Tolte di mezzo dai fatti simili polemiche strumentali e propagandistiche, resta invece la legittima domanda: riuscirà Ingroia a convincere gli elettori che la sua non è una battaglia giustizialista, che ha buone idee per un governo di alternativa alle politiche neoliberiste di Monti, e al populismo berlusconiano? Riuscirà a interpretare il disagio morale che si esprime nel non voto e nel voto al M5S e quello sociale che investe il mondo del lavoro, del precariato, dei nuovi poveri, dei giovani senza futuro, delle donne ridotte da Monti a nuove “fattrici” di figli, delle carceri divenute una vera e propria discarica sociale prodotta da una «giustizia classista» (parole di Ingroia) e riportate al centro dell’attenzione dalla coraggiosa battaglia di Marco Pannella?
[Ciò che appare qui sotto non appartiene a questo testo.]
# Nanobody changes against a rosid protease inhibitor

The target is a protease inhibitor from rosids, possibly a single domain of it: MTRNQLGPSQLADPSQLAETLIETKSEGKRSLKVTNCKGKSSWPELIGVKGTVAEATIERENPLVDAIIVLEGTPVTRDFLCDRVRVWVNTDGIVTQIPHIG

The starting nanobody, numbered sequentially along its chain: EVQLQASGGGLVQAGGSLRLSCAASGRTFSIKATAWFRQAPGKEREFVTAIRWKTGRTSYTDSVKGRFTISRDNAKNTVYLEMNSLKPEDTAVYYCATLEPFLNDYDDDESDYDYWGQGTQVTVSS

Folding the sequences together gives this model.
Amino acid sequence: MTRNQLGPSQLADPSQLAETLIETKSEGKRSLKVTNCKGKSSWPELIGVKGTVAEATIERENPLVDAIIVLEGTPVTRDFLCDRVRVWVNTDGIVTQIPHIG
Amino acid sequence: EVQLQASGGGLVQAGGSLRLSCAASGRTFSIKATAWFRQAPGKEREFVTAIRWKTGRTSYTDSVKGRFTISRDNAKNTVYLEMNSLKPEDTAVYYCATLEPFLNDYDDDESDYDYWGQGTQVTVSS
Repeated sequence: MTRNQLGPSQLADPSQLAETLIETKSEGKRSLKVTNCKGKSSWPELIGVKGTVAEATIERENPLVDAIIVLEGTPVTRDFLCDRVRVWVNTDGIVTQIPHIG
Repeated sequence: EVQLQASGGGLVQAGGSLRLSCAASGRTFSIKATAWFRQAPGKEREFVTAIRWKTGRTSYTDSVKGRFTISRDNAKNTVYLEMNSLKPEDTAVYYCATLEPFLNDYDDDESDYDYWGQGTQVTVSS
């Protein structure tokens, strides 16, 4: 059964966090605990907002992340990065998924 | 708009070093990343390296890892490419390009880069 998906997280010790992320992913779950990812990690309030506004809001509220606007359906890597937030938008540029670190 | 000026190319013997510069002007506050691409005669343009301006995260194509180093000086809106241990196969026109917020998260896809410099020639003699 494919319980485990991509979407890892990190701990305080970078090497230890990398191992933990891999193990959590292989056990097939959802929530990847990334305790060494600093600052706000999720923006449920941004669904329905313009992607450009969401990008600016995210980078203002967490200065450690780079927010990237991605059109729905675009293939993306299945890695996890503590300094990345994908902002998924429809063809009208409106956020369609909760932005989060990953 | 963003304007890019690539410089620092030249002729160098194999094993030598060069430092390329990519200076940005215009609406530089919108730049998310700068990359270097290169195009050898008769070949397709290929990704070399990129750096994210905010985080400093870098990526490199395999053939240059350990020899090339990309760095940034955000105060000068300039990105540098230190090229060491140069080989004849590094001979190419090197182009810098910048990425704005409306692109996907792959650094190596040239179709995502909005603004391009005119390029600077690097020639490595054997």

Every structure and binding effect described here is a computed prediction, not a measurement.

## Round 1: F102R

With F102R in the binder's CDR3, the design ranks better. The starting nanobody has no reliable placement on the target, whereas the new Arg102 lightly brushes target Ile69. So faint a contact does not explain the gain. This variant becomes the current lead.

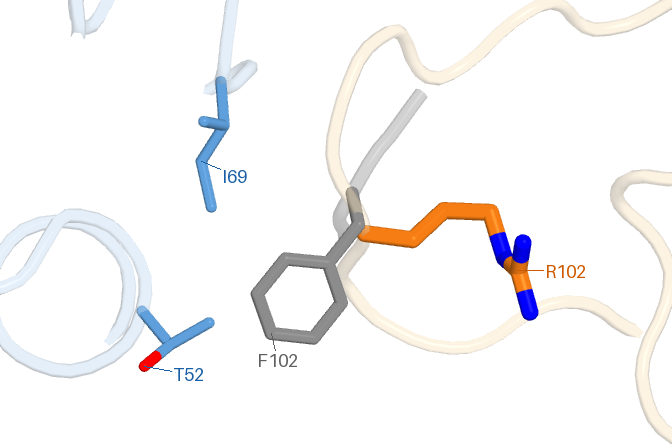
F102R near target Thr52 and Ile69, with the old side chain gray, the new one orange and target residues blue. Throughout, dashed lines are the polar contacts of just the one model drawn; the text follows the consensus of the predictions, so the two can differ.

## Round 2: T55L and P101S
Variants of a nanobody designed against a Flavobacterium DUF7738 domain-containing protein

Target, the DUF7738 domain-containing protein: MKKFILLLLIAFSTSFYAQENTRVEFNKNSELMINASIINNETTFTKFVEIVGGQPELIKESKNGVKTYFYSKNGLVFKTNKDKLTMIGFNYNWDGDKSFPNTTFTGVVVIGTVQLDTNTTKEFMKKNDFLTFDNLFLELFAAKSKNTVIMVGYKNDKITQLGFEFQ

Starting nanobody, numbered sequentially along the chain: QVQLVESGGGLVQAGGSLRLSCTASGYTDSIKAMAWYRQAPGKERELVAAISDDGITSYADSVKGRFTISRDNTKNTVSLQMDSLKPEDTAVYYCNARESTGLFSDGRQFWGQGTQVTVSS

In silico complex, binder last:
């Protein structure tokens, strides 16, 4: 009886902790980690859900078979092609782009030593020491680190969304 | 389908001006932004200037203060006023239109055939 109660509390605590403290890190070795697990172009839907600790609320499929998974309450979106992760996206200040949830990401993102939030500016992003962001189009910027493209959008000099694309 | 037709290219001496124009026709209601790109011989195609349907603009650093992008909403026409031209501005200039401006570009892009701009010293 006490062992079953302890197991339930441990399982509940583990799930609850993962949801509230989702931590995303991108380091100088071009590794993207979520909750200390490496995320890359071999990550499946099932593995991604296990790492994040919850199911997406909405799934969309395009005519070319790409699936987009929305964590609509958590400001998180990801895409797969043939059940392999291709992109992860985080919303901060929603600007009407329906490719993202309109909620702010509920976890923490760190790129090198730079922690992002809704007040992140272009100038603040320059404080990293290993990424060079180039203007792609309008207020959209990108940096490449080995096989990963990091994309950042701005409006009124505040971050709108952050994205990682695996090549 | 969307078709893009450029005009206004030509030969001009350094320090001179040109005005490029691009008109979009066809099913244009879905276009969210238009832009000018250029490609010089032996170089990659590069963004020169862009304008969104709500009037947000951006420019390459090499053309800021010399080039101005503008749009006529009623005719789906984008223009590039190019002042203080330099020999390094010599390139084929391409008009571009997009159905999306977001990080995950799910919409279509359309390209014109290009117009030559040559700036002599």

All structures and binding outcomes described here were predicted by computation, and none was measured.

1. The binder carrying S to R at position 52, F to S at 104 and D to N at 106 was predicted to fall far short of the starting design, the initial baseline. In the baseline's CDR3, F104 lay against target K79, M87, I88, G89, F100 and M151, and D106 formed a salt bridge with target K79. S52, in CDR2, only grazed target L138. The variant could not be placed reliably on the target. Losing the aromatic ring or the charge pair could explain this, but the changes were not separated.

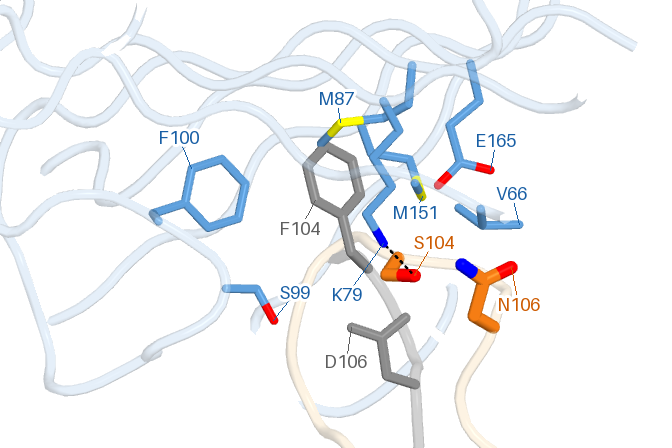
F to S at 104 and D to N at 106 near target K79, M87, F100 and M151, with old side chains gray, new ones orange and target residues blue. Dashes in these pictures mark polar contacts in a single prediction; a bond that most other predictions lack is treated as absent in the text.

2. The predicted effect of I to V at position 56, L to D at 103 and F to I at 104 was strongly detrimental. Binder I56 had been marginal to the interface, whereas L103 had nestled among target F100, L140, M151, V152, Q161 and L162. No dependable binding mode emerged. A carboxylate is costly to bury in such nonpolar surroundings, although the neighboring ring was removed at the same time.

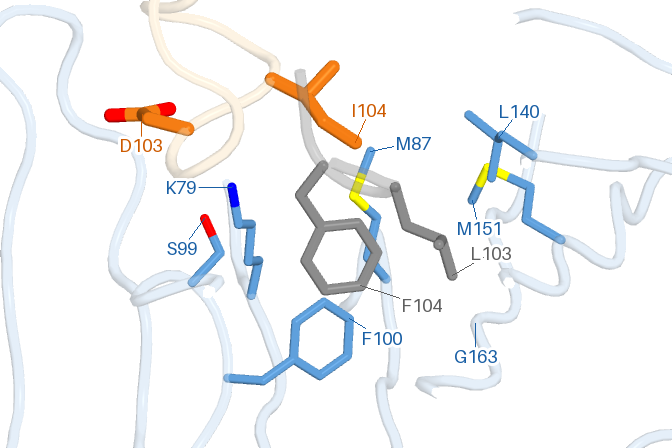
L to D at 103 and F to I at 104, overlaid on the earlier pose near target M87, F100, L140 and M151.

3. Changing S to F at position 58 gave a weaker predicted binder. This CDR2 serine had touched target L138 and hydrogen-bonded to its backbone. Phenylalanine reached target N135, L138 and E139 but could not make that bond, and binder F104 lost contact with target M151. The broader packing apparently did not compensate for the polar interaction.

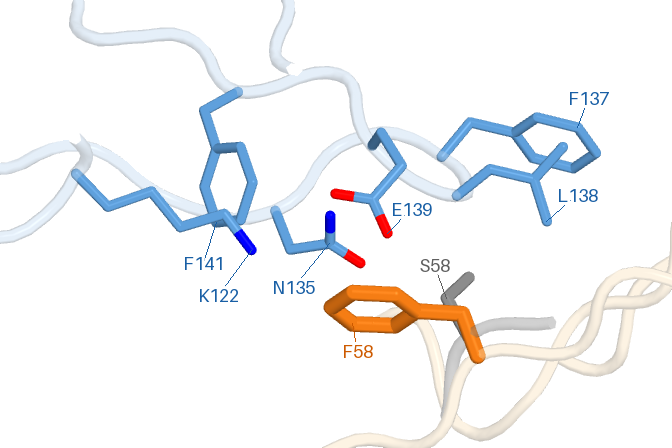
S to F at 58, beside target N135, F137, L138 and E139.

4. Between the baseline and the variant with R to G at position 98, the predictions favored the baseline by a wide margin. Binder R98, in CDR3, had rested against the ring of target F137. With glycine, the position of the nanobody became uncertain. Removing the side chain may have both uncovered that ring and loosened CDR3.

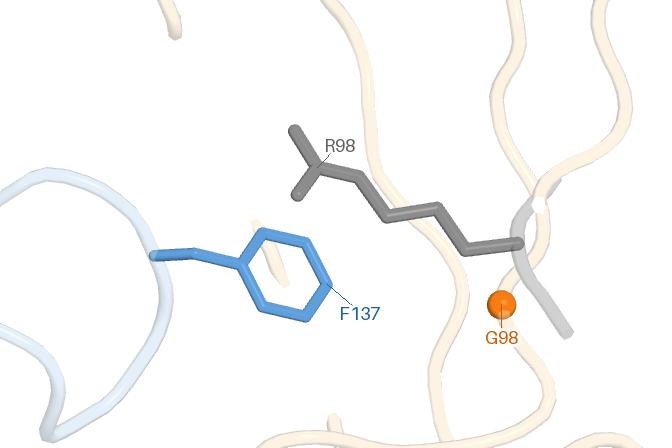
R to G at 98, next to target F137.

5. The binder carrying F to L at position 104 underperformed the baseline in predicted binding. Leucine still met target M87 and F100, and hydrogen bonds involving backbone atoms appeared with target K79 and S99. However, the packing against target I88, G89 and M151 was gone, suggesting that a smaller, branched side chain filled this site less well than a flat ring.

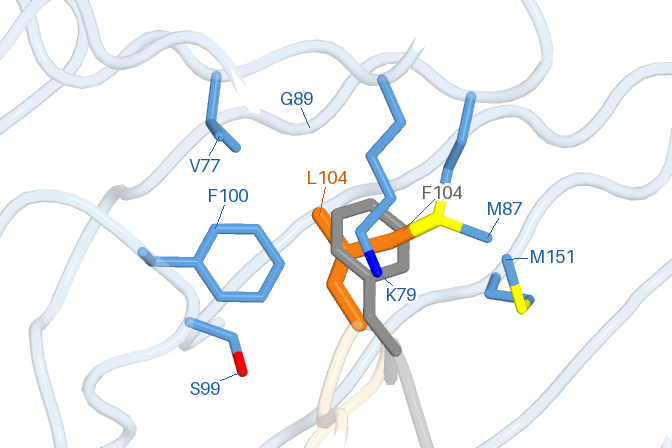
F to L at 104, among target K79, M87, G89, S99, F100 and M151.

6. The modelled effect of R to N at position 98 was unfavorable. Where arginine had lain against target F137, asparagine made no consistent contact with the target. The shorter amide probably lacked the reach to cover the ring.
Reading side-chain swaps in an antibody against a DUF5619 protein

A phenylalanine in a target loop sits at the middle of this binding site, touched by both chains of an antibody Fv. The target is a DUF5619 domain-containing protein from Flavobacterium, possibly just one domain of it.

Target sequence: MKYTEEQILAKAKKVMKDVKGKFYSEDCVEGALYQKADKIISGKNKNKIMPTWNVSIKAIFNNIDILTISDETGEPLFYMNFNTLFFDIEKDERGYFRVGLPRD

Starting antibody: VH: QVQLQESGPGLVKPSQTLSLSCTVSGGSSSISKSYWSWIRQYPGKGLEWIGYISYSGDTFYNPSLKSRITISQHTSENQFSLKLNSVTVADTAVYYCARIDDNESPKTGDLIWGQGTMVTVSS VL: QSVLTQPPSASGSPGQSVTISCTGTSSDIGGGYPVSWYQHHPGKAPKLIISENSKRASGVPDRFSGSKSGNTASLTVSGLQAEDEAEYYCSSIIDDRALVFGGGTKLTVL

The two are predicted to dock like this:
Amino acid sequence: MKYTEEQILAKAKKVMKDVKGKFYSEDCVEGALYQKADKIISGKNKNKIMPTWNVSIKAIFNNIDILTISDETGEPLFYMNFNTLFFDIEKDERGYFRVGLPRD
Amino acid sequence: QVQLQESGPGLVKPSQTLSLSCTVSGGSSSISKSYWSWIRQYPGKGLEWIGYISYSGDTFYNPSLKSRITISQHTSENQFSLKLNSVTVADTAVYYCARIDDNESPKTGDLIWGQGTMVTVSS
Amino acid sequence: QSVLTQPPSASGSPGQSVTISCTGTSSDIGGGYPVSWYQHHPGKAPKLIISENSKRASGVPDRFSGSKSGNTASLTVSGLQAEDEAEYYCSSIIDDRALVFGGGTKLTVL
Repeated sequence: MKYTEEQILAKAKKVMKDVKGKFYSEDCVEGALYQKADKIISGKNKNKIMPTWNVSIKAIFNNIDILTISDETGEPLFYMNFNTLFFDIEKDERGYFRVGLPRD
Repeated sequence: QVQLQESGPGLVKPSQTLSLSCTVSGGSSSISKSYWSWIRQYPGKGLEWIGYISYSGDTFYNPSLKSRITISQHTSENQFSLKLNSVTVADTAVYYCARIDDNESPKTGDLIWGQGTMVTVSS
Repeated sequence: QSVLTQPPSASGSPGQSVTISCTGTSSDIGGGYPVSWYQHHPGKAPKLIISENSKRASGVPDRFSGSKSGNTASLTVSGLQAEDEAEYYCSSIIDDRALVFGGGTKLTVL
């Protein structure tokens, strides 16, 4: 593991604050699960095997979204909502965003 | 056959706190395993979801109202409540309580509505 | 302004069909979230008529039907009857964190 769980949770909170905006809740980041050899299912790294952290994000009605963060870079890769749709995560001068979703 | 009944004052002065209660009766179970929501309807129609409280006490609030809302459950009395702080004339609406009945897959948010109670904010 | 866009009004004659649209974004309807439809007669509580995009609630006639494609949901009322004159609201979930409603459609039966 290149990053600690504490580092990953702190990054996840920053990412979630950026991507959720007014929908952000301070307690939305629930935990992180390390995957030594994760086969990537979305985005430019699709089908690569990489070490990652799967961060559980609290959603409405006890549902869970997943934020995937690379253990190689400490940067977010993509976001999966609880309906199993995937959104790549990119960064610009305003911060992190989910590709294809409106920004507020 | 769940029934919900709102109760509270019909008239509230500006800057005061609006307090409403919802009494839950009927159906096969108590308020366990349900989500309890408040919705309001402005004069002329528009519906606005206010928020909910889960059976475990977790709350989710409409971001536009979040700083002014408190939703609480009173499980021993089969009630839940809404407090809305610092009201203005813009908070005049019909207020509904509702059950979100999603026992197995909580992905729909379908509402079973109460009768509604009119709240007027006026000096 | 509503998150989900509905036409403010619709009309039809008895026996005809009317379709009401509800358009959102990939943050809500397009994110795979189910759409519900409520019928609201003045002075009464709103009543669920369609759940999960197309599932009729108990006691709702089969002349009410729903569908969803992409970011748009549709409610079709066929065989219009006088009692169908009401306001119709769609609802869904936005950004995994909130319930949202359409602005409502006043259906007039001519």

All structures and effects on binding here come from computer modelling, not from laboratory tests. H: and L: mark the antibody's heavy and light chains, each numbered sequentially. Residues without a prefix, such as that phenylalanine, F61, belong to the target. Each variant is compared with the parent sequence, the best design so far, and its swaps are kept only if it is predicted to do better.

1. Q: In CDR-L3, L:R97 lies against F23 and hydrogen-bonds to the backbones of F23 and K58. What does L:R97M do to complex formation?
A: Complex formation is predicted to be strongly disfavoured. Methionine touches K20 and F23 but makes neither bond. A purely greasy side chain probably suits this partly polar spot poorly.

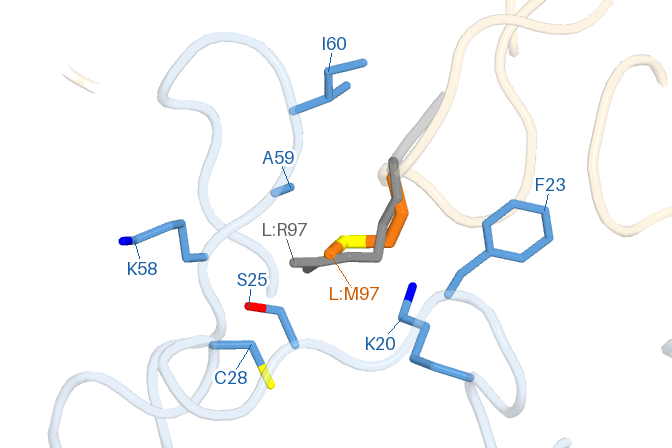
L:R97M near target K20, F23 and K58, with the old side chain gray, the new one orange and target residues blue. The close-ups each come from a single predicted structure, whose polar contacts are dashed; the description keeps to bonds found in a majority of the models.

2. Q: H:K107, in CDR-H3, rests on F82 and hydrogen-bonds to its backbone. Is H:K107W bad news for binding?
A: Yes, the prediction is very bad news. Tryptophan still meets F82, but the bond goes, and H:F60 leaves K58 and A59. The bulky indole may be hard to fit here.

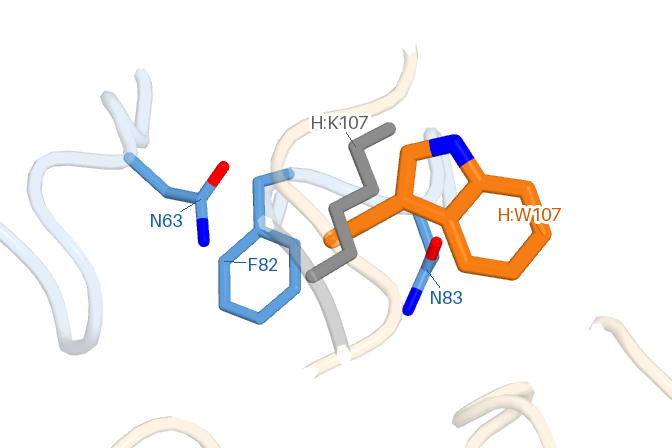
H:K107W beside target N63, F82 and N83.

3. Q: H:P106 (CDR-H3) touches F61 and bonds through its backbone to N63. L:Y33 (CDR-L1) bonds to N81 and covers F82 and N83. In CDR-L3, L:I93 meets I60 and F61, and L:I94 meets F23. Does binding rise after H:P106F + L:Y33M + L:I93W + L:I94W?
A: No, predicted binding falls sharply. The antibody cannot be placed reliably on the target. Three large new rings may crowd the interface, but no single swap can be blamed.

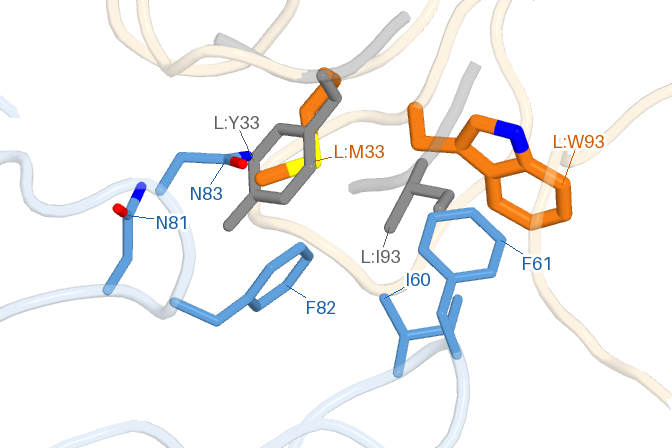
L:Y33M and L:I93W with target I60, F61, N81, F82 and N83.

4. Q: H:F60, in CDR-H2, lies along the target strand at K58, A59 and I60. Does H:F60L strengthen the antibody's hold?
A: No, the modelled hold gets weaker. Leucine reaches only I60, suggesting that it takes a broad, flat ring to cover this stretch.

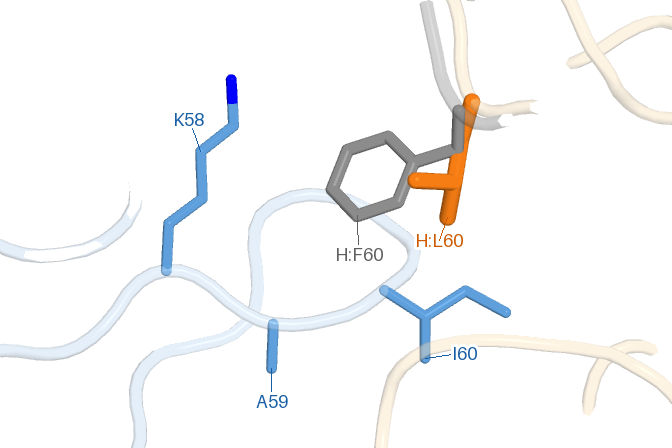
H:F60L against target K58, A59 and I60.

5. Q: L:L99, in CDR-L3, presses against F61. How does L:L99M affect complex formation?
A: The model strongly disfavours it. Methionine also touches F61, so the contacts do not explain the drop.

La sua scommessa e quella della coalizione che lo sosterrà in fondo sta tutta qui. Ascoltando il discorso del 21 dicembre a me sembra che Ingroia sia perfettamente cosciente che deve proporre il rovesciamento del paradigma neoliberista chiamando al protagonismo i soggetti esclusi e offesi, che sono la maggioranza della popolazione.
Provo a riassumerle: lotta alla mafia e alla corruzione, a cominciare da quel nord invaso dalle organizzazioni criminali, precondizione per liberare energie civili e risorse economiche, da mettere a disposizione per nuovi investimenti pubblici a sostegno del lavoro; una seria redistribuzione del reddito, togliendo a chi ha di più per dar a chi ha di meno; ripristinare i diritti del lavoro violati dal governo Monti; difendere lo stato sociale: meno soldi per le armi più soldi per scuole e ospedali; inverare la questione morale, così come l’aveva enunciata Enrico Berlinguer, liberando le istituzioni dall’occupazione dei partiti per restituire a questi il ruolo costituzionale di strumenti di organizzazione della partecipazione democratica.

Cosa c’è di “giustizialista” e “manettaro” in queste idee? Non sono forse il cardine di una politica di sinistra in qualsiasi paese del mondo? Solo da noi viene spacciata per «cultura della sinistra di governo» la supina accettazione delle politiche imposte dai conservatori europei, di cui Monti è parte integrante. Una presenza di radicale alternativa è comunque necessaria, per ancorare il centrosinistra a una prospettiva di governo senza compromessi con l’agenda Monti, qualora le residue speranze di accordo dell’ultim’ora si avverassero, oppure per affermare nel paese e nel parlamento una possibilità di cambiamento reale, contro il passato del berlusconismo e l’eterno presente di un governo Monti-Bersani, qualora Pd e Sel confermassero la scelta di discriminazione a sinistra.

Antonio Ingroia non può avere e non avrà piccole ambizioni. Egli può essere l’interprete di una rivoluzione civile, di un’idea forte di governo perché fondata sulla cittadinanza attiva e su una vera idea del bene comune che non può coincidere con la supina accettazione dei diktat delle oligarchie tecniche e finanziarie.